Items from a dataset:

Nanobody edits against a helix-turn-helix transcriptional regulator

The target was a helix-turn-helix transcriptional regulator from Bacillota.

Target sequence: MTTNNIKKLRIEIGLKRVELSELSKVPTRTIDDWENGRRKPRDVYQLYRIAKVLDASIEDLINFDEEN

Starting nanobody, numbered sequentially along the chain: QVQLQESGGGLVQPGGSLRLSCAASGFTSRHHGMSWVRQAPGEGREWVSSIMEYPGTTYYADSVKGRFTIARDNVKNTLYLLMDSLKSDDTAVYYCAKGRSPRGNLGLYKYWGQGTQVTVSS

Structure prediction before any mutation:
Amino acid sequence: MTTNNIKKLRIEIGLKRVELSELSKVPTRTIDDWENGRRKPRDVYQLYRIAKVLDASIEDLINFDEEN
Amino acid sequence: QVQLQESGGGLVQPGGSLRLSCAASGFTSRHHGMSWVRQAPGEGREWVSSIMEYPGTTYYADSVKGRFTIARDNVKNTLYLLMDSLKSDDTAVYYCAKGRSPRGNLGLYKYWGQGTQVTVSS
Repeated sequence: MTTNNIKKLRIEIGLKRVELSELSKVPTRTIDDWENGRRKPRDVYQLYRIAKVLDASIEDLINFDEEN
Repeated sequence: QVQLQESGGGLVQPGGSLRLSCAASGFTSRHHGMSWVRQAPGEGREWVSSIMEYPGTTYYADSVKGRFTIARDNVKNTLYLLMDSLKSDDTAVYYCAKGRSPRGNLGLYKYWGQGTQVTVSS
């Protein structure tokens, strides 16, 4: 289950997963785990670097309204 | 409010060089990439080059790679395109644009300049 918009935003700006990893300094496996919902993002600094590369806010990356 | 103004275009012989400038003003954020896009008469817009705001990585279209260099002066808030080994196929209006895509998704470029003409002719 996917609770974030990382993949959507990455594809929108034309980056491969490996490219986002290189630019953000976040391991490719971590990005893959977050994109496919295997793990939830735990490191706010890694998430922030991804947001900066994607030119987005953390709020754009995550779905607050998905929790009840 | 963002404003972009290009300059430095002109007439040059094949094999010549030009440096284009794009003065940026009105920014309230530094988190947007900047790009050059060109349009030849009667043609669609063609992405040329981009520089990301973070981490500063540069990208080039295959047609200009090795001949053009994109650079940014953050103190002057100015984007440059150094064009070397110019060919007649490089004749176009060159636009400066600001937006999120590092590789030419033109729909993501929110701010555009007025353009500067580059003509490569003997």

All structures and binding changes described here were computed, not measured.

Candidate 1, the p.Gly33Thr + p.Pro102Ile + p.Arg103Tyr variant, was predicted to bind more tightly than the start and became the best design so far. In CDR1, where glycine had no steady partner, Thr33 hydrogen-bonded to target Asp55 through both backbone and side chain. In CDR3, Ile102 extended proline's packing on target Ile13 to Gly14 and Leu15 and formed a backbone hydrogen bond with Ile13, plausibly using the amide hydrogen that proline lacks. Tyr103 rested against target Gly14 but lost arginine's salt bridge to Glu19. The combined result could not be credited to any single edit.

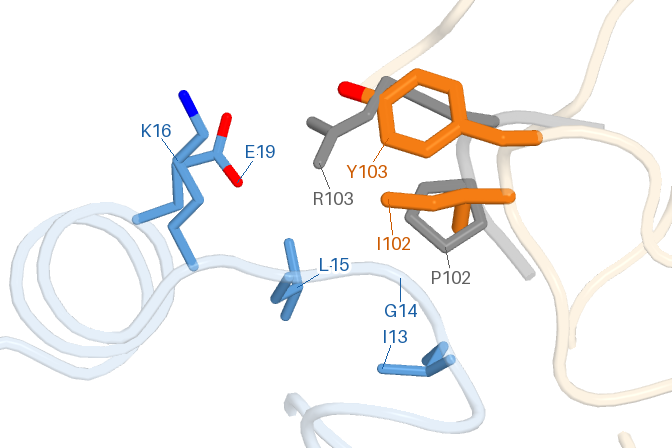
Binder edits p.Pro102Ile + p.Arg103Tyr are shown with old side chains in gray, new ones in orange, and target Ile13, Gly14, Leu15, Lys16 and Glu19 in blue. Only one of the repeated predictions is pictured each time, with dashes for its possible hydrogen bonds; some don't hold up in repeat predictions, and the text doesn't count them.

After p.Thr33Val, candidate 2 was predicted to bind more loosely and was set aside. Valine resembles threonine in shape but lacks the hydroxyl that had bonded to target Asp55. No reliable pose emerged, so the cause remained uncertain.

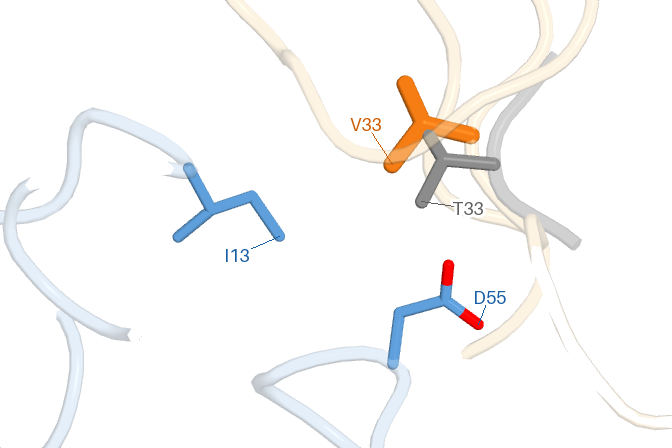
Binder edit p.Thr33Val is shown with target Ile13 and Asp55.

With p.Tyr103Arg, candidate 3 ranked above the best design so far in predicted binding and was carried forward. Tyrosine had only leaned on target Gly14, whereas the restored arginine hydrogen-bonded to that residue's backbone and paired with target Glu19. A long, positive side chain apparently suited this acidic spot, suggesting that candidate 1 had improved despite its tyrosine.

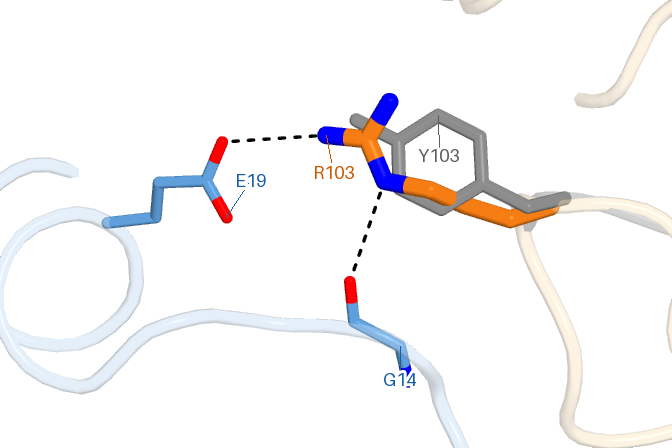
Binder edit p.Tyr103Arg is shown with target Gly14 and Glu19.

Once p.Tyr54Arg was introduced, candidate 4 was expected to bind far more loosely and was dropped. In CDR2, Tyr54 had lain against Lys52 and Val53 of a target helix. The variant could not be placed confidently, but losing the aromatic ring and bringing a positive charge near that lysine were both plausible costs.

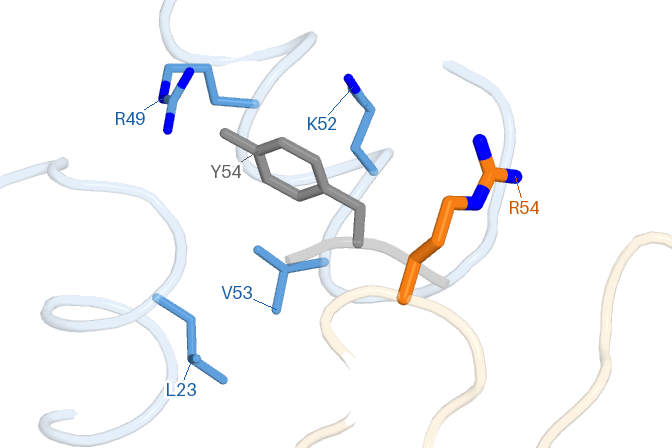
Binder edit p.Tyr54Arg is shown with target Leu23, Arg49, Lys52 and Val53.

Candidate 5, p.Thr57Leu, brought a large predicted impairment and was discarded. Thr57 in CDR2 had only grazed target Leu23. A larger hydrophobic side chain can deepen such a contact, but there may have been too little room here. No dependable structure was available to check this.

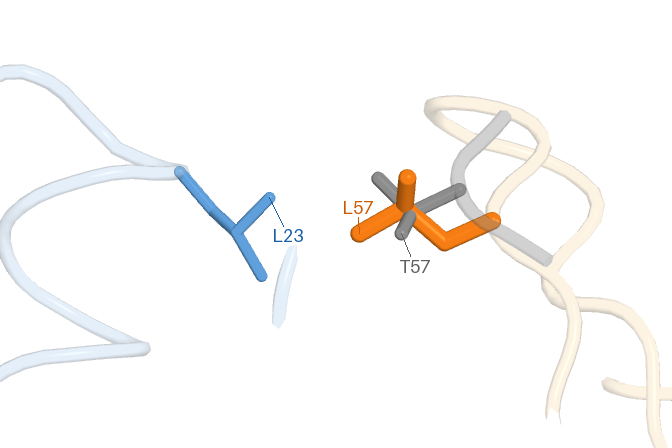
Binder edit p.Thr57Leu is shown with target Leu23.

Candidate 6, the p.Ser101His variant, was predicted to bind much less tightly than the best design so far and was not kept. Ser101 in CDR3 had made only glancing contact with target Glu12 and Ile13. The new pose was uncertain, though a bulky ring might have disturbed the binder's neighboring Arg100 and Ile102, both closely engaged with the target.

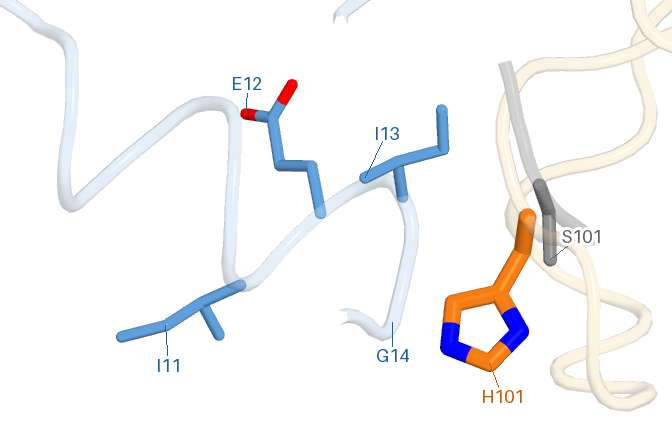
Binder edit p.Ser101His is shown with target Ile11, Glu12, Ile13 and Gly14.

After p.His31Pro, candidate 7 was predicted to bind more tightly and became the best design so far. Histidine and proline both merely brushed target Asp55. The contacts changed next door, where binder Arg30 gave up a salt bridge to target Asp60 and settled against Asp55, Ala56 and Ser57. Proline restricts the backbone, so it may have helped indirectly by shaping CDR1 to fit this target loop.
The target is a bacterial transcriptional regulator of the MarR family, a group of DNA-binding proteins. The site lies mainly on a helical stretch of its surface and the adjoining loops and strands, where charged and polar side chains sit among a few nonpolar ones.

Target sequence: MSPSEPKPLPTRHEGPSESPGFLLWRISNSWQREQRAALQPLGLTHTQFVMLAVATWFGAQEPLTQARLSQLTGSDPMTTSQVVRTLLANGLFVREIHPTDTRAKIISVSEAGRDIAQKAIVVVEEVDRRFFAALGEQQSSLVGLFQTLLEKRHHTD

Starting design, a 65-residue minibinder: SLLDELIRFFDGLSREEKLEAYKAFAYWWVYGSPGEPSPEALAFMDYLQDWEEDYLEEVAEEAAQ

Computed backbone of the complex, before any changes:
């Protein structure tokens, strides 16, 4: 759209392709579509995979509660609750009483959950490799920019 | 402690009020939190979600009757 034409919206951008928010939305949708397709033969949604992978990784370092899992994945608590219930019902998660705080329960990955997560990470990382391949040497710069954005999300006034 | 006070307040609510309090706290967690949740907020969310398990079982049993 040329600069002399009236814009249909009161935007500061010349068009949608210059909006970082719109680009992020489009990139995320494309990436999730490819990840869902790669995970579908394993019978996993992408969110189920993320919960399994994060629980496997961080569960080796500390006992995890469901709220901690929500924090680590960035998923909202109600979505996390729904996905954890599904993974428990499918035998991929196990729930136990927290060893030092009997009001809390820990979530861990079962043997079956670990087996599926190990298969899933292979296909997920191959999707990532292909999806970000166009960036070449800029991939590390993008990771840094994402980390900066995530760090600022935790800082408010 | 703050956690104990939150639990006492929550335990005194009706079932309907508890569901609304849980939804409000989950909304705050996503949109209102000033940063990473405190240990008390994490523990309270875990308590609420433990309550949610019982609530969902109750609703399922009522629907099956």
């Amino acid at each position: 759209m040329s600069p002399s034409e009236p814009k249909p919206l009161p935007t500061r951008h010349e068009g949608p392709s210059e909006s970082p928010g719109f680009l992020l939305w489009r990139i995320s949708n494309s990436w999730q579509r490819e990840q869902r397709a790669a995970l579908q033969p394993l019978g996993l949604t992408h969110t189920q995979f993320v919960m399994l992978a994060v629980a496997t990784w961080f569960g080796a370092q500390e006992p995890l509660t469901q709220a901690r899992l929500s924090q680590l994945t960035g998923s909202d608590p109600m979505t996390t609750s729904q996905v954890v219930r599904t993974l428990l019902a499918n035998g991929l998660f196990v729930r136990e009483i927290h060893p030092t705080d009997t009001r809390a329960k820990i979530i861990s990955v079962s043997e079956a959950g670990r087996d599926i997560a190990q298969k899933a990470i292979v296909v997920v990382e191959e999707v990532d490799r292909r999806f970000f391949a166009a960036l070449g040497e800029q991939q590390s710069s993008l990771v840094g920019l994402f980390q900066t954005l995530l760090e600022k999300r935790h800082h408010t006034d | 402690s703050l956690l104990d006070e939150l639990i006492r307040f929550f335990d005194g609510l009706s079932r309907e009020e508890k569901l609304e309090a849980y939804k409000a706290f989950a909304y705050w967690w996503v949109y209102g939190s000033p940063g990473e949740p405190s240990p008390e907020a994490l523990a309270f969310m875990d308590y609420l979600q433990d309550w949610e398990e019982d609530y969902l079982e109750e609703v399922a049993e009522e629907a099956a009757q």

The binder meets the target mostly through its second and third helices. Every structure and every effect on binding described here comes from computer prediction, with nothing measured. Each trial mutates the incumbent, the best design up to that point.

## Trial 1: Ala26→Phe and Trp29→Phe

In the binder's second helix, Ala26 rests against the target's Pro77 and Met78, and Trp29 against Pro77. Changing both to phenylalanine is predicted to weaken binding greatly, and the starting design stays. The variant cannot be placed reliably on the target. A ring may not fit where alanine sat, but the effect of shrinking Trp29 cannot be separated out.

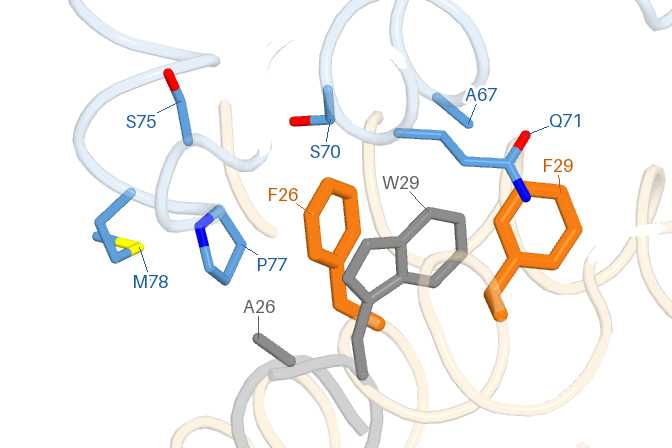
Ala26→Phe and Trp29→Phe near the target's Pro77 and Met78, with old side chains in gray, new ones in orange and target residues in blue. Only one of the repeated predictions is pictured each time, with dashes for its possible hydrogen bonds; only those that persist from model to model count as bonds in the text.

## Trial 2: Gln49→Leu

[TASK TO CARRY OUT] What is needed is the number of lines in the records that contain the string "before", stated with nothing else.

[SOLUTION TO THIS EXERCISE] 2